Pode-se dizer que essa
é uma premissa que constitui o direito de defesa próprio a todo e qualquer
Estado no mundo, mas seria o caso de lembrar, no caso da história recente
israelense, que nenhum direito de defesa significa direito de massacre, que há
um elemento importante a ser levado em conta quando a experiência do massacre
sistemático do outro produz em mim apenas a pura indiferença e insensibilidade,
além do desejo de definir quem irá ocupar minhas fronteiras.
Seria também o caso de
se perguntar se o argumento do direito de defesa continua a valer quando recebo
reações vindas de um território que ocupei ilegalmente
durante mais de 50 anos, ignorando de forma
soberana toda e qualquer lei internacional que me obriga à desocupação
imediata.
Daí uma colocação tão
central como esta que encontramos no livro: “Coabitar não é uma escolha, mas
sim uma condição da vida política. Os eventos posteriores a 7 de outubro
indicam que Israel quer decidir qual população não deve lhe fazer fronteira, e
já está em curso um movimento que reivindica a remoção da população de Gaza
[…]. Isso nada tem a ver com defesa, mas com despossessão”.
Ou seja, a
transformação do Estado em guardião do trauma social impede a consolidação de
uma disposição genérica que aponte para uma solidariedade indiscriminada com
toda situação de violência semelhante àquela sofrida, independentemente de quem
seja agora o oprimido.
Ela impede a
compreensão de que o sujeito capaz de guardar o trauma social não é o Estado,
mas algo como uma comunidade por vir, cujos limites ignoram as fronteiras e
permitem um verdadeiro internacionalismo monádico capaz de se implicar de forma
real com a alteridade e com a multiplicidade das vozes de suas dores.
Nesse sentido, o que
“O Judeu Pós-judeu”mostra é como situações históricas concretas fornecem a
oportunidade para a realização de horizontes de criação política.
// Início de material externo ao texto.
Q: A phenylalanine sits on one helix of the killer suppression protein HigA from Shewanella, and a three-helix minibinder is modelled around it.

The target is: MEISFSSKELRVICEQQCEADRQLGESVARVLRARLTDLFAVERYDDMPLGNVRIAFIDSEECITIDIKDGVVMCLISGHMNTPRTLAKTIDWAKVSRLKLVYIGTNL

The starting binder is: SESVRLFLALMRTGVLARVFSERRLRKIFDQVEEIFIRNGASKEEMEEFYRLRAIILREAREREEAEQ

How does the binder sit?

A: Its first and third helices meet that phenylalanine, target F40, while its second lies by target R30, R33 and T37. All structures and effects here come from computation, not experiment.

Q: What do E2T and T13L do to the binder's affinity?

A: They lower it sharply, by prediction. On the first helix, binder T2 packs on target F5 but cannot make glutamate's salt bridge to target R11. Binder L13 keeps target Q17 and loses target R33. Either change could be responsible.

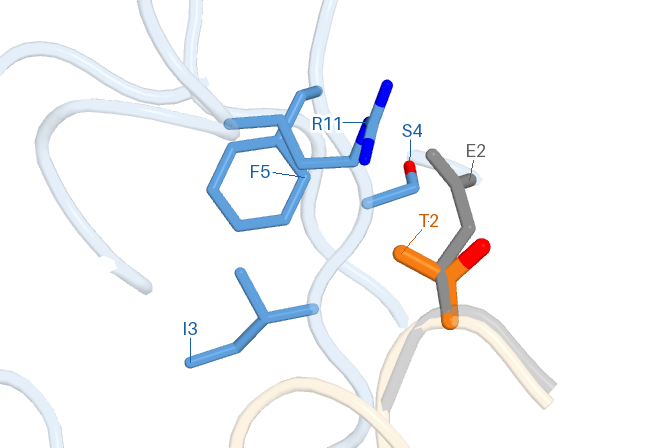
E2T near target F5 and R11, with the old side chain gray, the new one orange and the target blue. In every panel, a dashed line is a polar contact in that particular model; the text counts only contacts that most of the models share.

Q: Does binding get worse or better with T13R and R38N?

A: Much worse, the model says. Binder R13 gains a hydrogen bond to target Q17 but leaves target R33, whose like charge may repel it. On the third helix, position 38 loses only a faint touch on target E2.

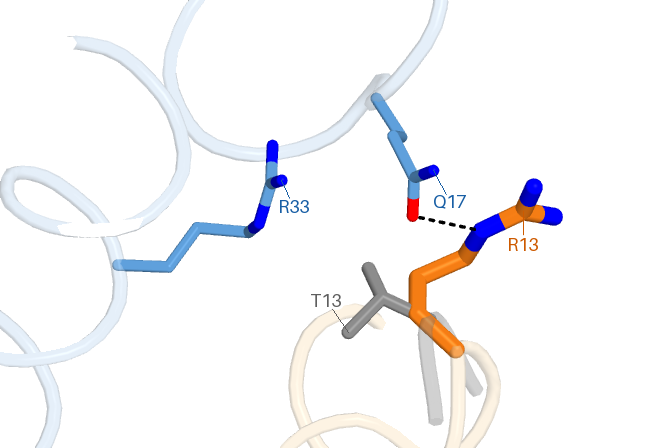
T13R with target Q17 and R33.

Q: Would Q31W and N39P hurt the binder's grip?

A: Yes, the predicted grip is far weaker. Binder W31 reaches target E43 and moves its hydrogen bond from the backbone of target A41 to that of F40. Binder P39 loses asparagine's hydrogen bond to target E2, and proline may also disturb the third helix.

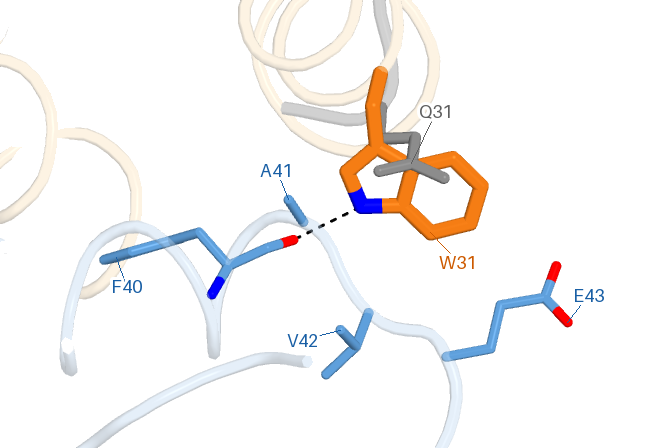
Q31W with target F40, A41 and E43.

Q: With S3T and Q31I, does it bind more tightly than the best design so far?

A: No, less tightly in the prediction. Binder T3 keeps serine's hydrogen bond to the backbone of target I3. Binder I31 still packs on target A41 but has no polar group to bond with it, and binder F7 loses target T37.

Criação
daquilo que não estamos dispostos a abandonar, mesmo que apareça no presente
como mera utopia.
A condição diaspórica
e nômade da judaicidade, sua errância e desterritorialização históricas são
transformadas pelos autores, seguindo reflexões de Hannah Arendt e Judith
Butler, em armas contra a consolidação de uma identidade guerreira e
militarizada, cada vez mais forte entre nós.
Elas são a potência a
ser recuperada para a consolidação de uma política pós-identitária que
ansiamos, que sentimos como uma latência dramática, continuamente silenciada
por aqueles que aprenderam a mobilizar os medos sociais no interior de uma
sociedade capitalista em crise profunda e que tenta sobreviver alimentando a
ideia de que devemos aceitar que não há lugar para todos, que melhor vale lutar
para ser o grupo restrito que irá atravessar o dilúvio.
A noção de um judeu
pós-judeu mostra como a reflexão, vivenciada dramaticamente pela subjetividade,
sobre o desconforto diante das desventuras da identidade, mas também sobre a
fidelidade ao pertencimento a uma história soterrada pelo presente é uma força
de abertura de futuros.
A mesma força que já
levou um dia Isaac Deutscher a afirmar: “Religião? Sou ateu. Nacionalismo
judaico? Sou um internacionalista. Em nenhum sentido, portanto, sou judeu.
Contudo, sou judeu pela força de minha solidariedade incondicional com os
perseguidos e exterminados. Sou judeu porque sinto a tragédia judaica como
minha tragédia; porque sinto o pulso da história judaica”.
Como lembram os
autores, essa é uma força utópica que extrapola o destino singular de um povo.